§ Entries supplied:
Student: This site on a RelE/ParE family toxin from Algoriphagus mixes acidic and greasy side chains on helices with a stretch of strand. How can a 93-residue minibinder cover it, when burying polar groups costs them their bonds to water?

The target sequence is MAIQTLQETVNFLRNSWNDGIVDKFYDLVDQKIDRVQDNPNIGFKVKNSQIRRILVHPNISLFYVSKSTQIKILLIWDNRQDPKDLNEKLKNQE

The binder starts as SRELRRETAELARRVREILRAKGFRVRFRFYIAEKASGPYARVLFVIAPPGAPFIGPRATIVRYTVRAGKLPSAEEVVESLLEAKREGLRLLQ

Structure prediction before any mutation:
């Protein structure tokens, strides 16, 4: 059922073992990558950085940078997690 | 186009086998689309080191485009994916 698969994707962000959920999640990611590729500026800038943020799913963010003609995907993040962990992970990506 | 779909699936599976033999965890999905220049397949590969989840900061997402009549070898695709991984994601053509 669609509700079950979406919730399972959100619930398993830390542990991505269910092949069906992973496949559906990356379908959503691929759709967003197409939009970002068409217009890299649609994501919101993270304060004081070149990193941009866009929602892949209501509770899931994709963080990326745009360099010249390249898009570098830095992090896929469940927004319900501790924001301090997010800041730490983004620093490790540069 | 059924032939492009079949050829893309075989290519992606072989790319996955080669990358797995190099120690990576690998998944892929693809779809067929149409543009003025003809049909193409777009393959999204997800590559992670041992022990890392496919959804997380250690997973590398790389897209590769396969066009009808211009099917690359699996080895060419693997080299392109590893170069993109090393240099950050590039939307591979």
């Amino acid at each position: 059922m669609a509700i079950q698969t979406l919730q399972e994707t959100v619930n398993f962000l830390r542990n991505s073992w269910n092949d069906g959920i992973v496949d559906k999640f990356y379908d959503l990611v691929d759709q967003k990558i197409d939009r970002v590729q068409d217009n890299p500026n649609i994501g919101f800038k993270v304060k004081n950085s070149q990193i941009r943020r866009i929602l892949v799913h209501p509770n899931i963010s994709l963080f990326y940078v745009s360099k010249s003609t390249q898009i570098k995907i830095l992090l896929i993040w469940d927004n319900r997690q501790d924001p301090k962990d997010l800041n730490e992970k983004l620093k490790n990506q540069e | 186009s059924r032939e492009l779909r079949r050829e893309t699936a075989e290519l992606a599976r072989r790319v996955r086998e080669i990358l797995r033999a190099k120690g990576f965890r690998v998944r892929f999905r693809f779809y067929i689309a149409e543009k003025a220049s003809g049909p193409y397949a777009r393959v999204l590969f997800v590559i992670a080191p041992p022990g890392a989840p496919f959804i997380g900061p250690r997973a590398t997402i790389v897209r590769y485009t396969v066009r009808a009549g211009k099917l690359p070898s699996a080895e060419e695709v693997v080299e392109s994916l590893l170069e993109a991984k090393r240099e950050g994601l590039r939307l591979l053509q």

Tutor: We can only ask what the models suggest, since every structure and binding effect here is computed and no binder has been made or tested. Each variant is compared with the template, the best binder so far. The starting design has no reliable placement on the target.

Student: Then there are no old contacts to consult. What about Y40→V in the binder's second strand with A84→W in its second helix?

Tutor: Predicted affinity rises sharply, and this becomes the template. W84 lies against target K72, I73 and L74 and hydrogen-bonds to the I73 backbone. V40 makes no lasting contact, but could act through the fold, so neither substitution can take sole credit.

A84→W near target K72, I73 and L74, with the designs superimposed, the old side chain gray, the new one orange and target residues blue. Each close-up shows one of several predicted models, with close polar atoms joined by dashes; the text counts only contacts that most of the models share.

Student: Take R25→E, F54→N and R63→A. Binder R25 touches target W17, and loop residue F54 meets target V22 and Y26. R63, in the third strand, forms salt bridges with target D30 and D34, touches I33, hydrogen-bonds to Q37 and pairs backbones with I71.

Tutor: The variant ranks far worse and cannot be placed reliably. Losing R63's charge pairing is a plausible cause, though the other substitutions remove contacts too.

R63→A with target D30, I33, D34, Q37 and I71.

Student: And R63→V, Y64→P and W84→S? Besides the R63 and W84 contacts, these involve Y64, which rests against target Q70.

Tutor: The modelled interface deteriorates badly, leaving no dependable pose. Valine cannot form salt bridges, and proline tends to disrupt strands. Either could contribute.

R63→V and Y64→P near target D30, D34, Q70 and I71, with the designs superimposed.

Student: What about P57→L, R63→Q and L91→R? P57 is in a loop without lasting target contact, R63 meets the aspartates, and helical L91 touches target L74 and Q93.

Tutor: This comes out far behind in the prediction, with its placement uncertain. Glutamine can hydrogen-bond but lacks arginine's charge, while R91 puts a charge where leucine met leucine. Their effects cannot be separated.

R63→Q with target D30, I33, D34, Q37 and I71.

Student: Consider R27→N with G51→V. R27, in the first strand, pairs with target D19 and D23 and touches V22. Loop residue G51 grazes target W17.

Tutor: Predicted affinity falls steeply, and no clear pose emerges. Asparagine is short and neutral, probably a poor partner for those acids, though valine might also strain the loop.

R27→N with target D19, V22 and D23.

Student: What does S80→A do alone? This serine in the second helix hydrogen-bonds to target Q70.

§ Exercise: Transcribe each line of the data above, unaltered, from the one where "The binder starts" appears to the one where "Structure prediction before" appears, inclusive of both.

§ Finished task:
The binder starts as SRELRRETAELARRVREILRAKGFRVRFRFYIAEKASGPYARVLFVIAPPGAPFIGPRATIVRYTVRAGKLPSAEEVVESLLEAKREGLRLLQ

Structure prediction before any mutation:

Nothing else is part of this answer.